【急募】兄を敵(ヴィラン)にしない方法【リメイク】 作:風人雷震
「ぐっ…ぐうぅ〜〜!!」
「上鳴、どしたの?」
「瓶の蓋が開かねぇ!」
「ありゃりゃ…おーい!最後に閉めたの誰〜!?」
「あ、悪りぃ!俺だ!!」
「切島だってさ」
「気を付けろよ!俺、ジャムパン食べるつもりだったのにぃ!!」
上鳴が少し可哀想だな。上鳴の横から瓶を取り、蓋を回す。
「悪りぃ悪りぃ。開けるから許してくれ」
「よっ!」
よし、開いた。
「はい」
「……え?」
「?開いたぞ?」
「あ…はい。ありがとうございます…」
なぜ敬語?
「血塗ちゃん、握力いくつ?」
「46」
「「「「「?!!!」」」」」
「強いな」
「一般的な女性と比べればな。母には敵わないよ」
母は素手でリンゴを潰せるからな。母直伝の包丁を使わないリンゴジャムを作れない私はまだ未熟だ。
「そうなのか?」
「ああ。私の容姿は母似だが、力まではそうじゃなくてな…これからも鍛錬を重ねて、母に少しでも近づきたいんだ!」
「頼む血塗それだけはやめてくれ」
「兄さん?」
「確かにお袋と血塗は似ているが根本的なモノが違うんだ。
「今ステイン先生、母親のことゴリラって言ったな」
「血塗に頭を握り潰されるのは本望ではあるんだがソレはソレとしてお袋に憧れてるという事実が嫌だ」
「握り潰されるのは本望なんだ」
「分かる」
「障子?」
母に憧れるのをやめろと何度も言ってくる兄さんに呆れる。母含め、祖母や曽祖母など、赤黒家の女は強い。それは腕力や影響力など様々だ。母は腕力が強い。そしてそんな女と結婚をする男は大抵尻に敷かれてる。祖父は常に祖母と取っ組み合いをしてるから例外とする。
「せめてリンゴは握り潰したい」
「スチール缶で我慢してくれ」
「えー…」
「リンゴは俺が握り潰せるから頼む」
「……分かった」
「ステイン先生リンゴ握り潰せるんだ」
「よく峰田生きてたな」
「ステイン先生に感謝しなよ」
峰田がめっちゃ震えてる。残像見えてきたんだけど。
「あ、そう言えば兄さん」
「なんだ」
「家に連絡してる?母が怒ってたよ」
「……親父にはしてる」
「母にもしてあげなよ…」
ツンデレというか…反抗的というか…
「赤黒」
「なんだ?障子」
「俺は胡桃を割ることができる」
「そうか凄いな」
兄さんと張り合わないでくれ。
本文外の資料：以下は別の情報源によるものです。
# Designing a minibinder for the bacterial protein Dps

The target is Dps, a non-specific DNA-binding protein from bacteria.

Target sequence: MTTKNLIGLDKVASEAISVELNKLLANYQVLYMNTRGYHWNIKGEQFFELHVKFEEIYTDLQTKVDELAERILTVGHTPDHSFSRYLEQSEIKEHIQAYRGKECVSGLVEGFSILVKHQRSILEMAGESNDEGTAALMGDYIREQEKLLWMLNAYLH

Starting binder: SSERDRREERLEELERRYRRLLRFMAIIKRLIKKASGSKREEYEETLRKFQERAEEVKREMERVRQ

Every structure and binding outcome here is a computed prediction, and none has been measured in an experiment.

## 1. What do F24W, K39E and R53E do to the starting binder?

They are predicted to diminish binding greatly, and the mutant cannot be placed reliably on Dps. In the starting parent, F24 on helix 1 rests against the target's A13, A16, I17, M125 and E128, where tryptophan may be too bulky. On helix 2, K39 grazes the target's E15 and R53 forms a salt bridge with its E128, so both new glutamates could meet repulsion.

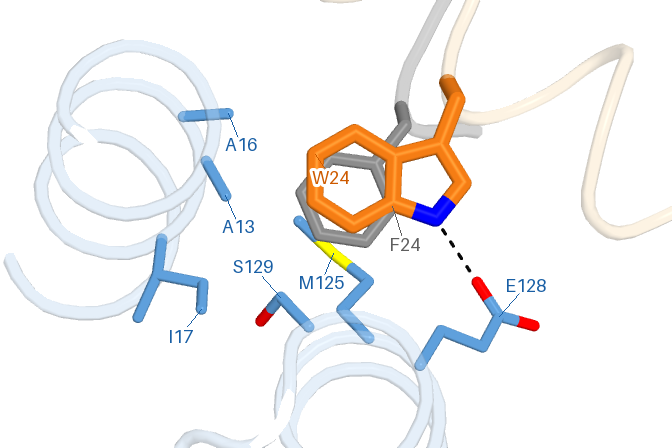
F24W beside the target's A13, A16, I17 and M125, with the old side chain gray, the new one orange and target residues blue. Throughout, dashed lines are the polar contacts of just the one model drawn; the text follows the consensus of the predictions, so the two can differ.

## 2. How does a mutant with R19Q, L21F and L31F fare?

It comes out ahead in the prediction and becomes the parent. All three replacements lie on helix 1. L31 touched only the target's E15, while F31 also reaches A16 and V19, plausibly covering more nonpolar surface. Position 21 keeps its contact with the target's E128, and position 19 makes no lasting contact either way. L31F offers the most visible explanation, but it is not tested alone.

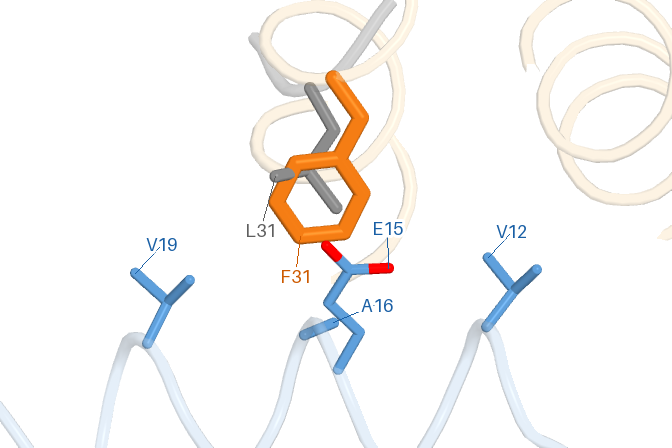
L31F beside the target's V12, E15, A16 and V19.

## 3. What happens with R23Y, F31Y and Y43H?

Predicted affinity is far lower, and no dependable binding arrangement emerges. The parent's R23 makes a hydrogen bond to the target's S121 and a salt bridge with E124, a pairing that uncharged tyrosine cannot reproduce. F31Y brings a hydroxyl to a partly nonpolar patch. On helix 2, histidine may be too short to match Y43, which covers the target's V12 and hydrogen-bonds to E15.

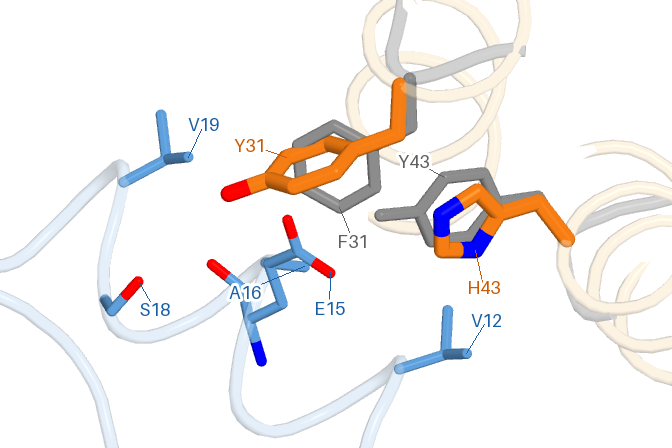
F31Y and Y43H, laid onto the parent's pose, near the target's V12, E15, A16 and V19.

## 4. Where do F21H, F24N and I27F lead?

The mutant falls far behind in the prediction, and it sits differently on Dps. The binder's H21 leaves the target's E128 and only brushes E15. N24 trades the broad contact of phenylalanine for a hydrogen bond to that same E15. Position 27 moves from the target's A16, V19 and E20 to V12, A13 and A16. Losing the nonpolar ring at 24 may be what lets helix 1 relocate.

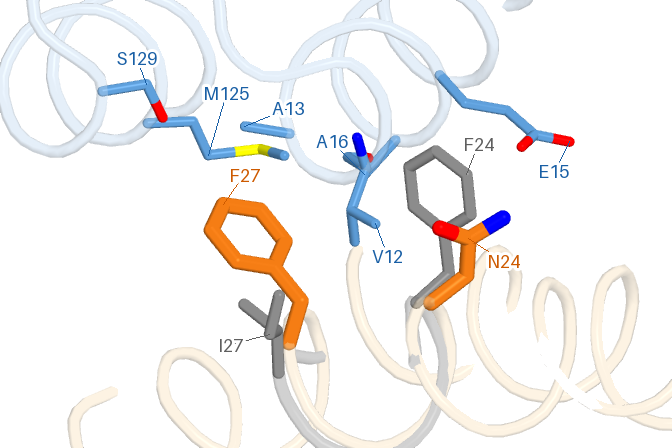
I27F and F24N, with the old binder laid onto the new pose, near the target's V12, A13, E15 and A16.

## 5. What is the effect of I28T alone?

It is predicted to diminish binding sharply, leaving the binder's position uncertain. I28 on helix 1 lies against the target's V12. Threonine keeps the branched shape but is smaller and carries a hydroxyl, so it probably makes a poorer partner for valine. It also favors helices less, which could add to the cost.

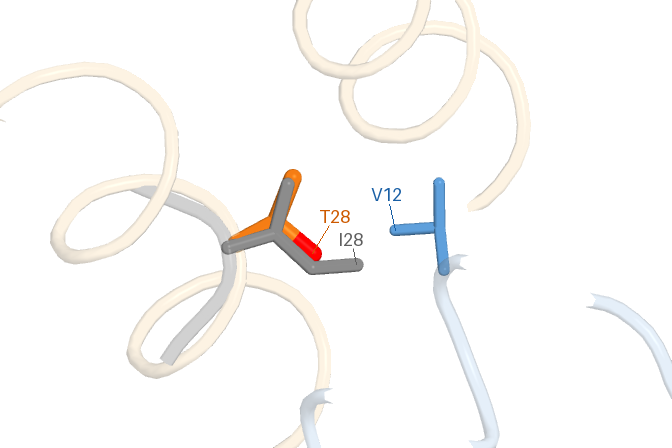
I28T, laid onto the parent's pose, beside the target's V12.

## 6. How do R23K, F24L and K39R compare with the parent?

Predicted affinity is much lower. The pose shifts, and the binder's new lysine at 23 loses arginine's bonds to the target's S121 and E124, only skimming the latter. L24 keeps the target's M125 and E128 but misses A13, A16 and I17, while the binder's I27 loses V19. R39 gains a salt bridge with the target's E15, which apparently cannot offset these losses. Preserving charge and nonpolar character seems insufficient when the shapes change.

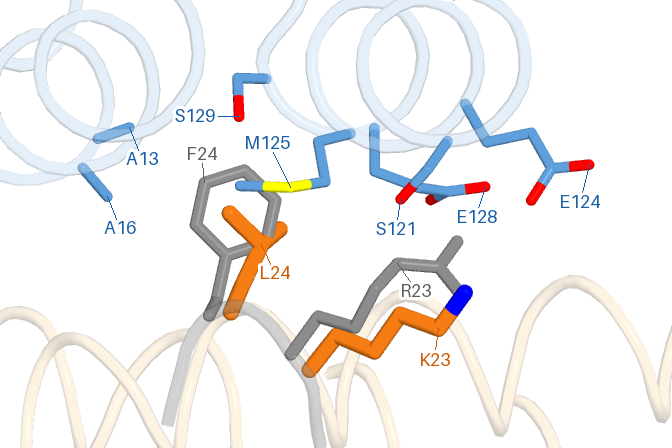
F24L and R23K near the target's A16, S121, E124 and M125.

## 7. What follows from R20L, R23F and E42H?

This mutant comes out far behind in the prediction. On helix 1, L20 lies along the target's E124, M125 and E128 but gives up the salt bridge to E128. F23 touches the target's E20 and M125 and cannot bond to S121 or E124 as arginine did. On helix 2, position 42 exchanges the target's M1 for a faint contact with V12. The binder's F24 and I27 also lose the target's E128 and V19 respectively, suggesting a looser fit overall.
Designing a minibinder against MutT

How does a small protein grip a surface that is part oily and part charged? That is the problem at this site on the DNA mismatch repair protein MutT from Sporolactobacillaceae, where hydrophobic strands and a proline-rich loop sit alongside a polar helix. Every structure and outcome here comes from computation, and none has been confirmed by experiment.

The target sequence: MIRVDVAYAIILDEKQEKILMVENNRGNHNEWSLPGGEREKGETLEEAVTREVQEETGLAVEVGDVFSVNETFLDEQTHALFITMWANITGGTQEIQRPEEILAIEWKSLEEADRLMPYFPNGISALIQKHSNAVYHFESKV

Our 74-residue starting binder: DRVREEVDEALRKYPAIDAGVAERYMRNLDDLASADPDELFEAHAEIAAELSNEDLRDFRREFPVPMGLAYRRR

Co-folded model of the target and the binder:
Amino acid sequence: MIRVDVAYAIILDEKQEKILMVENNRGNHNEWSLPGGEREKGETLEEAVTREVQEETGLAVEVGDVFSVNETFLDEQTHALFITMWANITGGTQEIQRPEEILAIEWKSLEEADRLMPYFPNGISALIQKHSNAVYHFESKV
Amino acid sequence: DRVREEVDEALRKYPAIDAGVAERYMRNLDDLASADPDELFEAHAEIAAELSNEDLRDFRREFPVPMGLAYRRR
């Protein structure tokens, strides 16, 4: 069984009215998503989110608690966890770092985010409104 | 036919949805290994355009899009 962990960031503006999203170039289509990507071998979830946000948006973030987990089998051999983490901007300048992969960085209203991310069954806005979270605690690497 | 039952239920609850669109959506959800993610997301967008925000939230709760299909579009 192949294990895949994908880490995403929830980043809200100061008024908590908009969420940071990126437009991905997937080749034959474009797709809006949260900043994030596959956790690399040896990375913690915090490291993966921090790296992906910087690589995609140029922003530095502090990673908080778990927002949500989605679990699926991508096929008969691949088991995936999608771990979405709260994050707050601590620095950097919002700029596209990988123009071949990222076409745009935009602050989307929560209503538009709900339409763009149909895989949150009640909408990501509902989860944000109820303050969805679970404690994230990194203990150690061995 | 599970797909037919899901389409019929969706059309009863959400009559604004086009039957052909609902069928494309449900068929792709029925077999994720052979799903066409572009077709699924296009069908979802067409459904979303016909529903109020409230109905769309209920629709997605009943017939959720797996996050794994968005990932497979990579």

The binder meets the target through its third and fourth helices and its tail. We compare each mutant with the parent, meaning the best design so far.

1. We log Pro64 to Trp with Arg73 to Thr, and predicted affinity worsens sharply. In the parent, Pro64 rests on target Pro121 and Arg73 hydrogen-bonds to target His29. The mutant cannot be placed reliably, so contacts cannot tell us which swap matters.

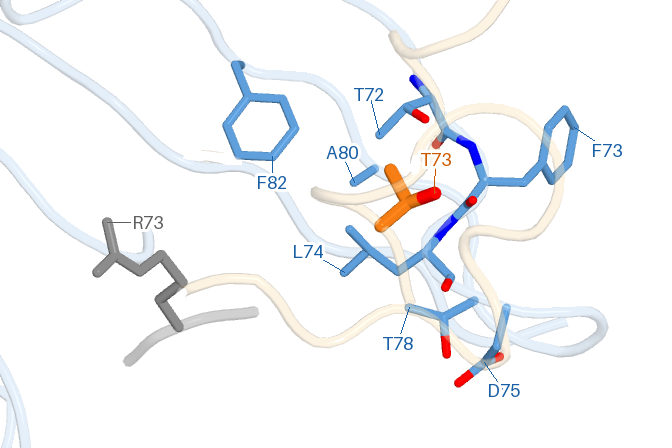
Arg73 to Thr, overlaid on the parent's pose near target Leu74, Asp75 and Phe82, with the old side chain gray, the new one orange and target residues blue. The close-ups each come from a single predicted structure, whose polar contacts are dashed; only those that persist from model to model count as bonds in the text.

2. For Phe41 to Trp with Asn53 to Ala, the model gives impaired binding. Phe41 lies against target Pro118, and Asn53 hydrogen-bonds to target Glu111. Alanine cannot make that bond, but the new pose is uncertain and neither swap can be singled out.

話がややこしくなるから。
「血塗ちゃんって筋トレ好きなの?」
「好きというか…血流の改善になるからやってるだけだ」
「相変わらずの個性関係!!」
「じゃあさ、嫌いなものとか、苦手なものってある?」
「………ある」
「え?!なになに?!!」
「教えて!教えて!!」
「嫌だ」
「えー!!ケチー!」
「ステイン先生は知ってます?」
「知ってるが…俺も言わんぞ」
私が1番苦手とするものは、赤黒家一同苦手とするもので…血液関係の個性故に気を付けなければいけないのだ。